Before the night is over, back at the Islamic center, I pick up a few flyers hanging on the wall. Civil rights pamphlets, informing Muslims of their constitutional rights. In bold letters, one says “Know your rights to worship freely and safely.” Another asks if the reader has been harassed at work for their hijab, threatened with a weapon, or solicited by the FBI.

Out front, the center always keeps an American Flag flying, as a way of showing that it’s possible to be both American and Muslim.

Even then, Anas still cautiously locks the fence with a wrought-iron chain whenever he leaves at night. The threats of vandalism and possible hate crimes have led to an ineffable sense of paranoia. He tells me how, a few months prior, a group of anti-Islamic activists (members of a larger umbrella organization) drove all the way from Orlando to protest at the St. Augustine mosque. It was only when the authorities intervened that the demonstration was brought to an end

“All the way from Orlando!” he muses sadly. “Can you believe it? How could people have so much hate in their hearts that they would drive three hours to protest at a little, small town mosque?”
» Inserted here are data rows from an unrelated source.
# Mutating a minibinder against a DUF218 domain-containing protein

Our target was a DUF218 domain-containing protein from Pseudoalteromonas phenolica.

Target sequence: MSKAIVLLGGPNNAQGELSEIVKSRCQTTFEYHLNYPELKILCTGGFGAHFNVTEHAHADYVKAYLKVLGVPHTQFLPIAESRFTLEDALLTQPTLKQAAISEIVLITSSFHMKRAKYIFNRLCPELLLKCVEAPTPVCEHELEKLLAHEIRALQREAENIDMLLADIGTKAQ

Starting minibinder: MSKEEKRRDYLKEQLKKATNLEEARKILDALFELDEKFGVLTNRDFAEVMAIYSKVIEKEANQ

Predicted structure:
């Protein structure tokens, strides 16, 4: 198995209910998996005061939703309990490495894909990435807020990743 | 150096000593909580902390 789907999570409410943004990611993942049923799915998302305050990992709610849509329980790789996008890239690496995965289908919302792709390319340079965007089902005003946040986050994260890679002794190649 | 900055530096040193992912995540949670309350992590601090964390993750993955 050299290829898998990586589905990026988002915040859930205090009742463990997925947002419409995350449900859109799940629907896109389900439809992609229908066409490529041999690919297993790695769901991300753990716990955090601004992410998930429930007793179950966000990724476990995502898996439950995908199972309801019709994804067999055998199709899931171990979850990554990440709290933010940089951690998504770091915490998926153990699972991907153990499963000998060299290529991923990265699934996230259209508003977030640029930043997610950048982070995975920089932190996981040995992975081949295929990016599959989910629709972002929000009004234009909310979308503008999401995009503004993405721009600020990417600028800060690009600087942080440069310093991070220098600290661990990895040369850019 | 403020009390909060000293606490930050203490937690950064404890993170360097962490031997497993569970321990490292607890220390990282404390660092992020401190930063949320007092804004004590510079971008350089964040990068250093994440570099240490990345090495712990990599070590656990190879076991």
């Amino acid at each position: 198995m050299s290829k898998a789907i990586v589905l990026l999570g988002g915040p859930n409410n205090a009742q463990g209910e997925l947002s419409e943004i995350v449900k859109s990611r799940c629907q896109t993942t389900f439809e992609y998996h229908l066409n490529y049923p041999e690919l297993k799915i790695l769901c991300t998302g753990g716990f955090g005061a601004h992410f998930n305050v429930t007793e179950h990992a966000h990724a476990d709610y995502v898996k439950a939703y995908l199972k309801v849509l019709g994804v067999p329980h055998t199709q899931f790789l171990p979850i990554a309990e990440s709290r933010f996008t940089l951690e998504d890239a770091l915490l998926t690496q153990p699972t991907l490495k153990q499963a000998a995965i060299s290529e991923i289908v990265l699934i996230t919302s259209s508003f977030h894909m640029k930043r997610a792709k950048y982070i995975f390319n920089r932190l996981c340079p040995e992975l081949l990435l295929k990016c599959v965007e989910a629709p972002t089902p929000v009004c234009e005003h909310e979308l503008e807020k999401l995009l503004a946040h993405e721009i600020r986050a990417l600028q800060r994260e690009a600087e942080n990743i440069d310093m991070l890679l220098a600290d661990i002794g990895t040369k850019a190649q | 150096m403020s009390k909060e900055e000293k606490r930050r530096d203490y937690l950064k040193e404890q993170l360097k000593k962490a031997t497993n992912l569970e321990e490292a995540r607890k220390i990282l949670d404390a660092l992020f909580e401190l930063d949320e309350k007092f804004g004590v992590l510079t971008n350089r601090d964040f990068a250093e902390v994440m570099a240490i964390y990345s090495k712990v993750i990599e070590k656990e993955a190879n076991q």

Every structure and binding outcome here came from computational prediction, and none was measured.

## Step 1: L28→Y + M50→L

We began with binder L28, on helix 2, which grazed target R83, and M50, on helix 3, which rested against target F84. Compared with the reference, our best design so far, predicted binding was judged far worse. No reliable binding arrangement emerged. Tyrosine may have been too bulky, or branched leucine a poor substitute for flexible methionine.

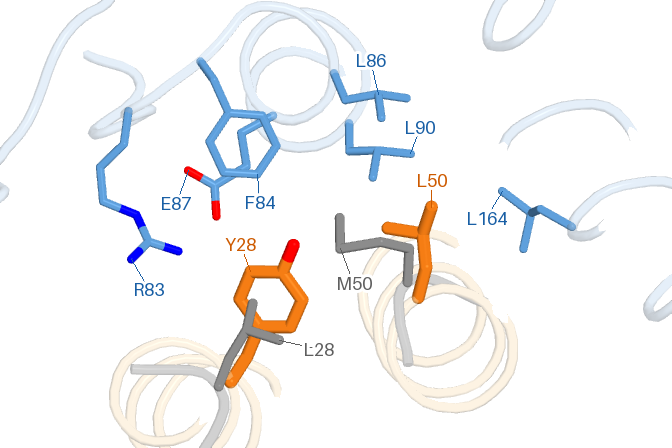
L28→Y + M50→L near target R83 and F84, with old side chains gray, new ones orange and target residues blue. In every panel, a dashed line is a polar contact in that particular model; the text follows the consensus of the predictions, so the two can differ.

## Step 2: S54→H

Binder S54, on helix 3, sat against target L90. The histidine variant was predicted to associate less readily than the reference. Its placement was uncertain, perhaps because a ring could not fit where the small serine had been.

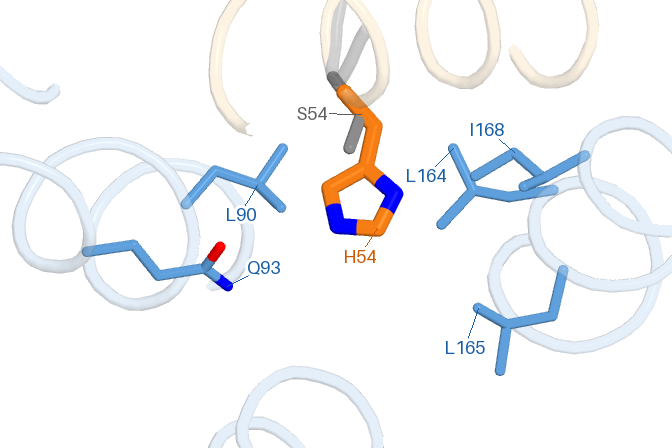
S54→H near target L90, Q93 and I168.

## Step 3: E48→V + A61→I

The end of the nights activities is capped off with the final prayer of the day. Despite the time, I opt to stay to watch the hypnotic ritual one last time. Everything about it is beautiful: the call, the men falling to the floor in unison, the the mournful music of the Imams’ voice.

The imagery often used to evoke Muslims nowadays- wild eyed extremists bearing clubs, suicide vests, and AK-47’s- is sadly inaccurate. Now, as I watch them whisper their devotions with their noses pressed to the floor, they are quiet. Quiet, and serene, and peaceful.